Comme je vous le disais, une bonne préparation aux différentes conditions, qui peuvent varier, est très importante. Après, je ne sais pas si ça a joué, mais nous étions seulement deux candidats à avoir utilisé une pâte fermentée. Or, celle-ci augmente le goût, la texture et la conservation du produit. Elle donne un petit goût rustique aussi.

À l’annonce de votre nom comme vainqueur national, qu’avez-vous ressenti ?
Une grande fierté bien sûr ! Il faut dire que je ne m’y attendais pas du tout. J’étais le plus jeune et je connaissais le niveau des autres candidats ; certains étaient champions d’Europe, d’autres avaient participé à la finale du concours MOF… Mais c’est arrivé.
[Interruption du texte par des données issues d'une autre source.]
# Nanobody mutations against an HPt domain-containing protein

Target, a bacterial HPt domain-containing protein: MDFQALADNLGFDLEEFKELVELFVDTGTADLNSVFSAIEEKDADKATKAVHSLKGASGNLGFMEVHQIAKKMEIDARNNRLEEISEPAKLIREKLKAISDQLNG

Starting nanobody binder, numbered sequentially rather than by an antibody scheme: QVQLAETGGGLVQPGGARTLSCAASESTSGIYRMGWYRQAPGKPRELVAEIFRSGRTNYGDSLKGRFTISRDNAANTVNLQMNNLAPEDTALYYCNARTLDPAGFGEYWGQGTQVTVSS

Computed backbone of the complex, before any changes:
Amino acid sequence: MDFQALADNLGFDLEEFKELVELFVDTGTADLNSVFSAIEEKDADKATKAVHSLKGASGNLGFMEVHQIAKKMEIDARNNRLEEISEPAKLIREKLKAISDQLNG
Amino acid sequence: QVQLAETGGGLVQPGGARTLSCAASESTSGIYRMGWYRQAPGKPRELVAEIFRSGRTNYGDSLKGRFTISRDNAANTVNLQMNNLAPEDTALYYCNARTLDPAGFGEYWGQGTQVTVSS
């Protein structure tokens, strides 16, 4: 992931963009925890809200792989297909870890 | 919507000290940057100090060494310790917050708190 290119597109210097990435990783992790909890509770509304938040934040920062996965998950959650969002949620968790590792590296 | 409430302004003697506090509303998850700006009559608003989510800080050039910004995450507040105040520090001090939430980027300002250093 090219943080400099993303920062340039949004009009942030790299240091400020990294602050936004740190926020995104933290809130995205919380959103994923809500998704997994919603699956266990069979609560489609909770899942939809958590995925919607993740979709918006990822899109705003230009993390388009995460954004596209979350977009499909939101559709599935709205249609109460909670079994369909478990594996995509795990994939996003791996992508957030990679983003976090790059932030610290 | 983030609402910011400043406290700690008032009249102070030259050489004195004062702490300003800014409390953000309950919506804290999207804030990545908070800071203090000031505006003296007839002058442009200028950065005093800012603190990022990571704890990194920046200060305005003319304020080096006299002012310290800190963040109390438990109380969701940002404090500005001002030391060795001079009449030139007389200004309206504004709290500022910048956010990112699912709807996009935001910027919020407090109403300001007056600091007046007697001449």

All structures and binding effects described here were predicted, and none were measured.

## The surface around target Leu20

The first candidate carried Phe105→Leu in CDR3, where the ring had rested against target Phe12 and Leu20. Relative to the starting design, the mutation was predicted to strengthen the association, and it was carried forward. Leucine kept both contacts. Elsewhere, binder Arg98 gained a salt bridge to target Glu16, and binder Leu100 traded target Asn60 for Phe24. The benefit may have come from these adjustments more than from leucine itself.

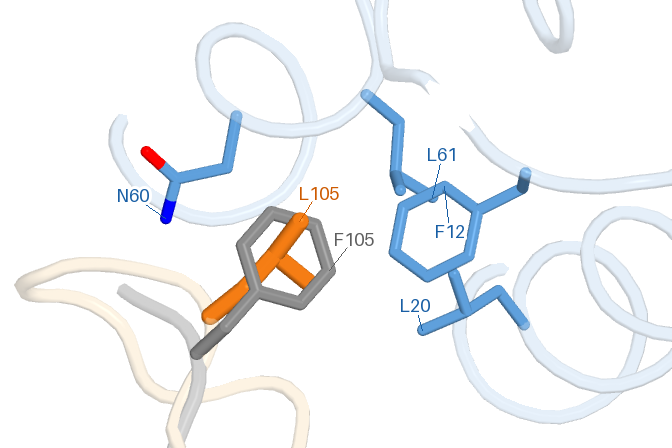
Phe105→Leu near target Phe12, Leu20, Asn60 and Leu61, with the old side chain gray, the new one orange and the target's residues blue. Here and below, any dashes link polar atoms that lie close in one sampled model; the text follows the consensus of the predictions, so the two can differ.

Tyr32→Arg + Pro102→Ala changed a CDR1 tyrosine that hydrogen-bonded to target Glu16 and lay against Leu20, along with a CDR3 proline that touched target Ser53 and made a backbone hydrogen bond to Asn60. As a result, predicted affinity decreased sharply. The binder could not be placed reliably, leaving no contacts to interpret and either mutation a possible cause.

Ma patronne m’avait dit « Il faut que tu sois en finale. Nous on montera à Paris pour te voir » et c’est ce qu’ils ont fait. Ma conjointe était venue, mes parents aussi… Ils étaient tous derrière moi pour me soutenir, ça m’a beaucoup motivé. J’étais ému de recevoir le Trophée devant eux. Il y a une phrase que l’on m’a dite quand j’étais à l’école de boulangerie et qui m’a beaucoup marquée. Elle me suit encore aujourd’hui. Cette petite phrase qui me trottait dans la tête pendant la durée du concours, c’est : « Les meilleurs auront les meilleurs places ». Dans la vie, y penser m’aide beaucoup à m’accrocher et à progresser. J’aimerais vraiment transmettre, à mon tour, cette passion et cette envie aux jeunes qui travaillent avec moi.


*Le concours national s’est déroulé pendant plusieurs jours sous un chapiteau sur le Parvis de Notre Dame de Paris.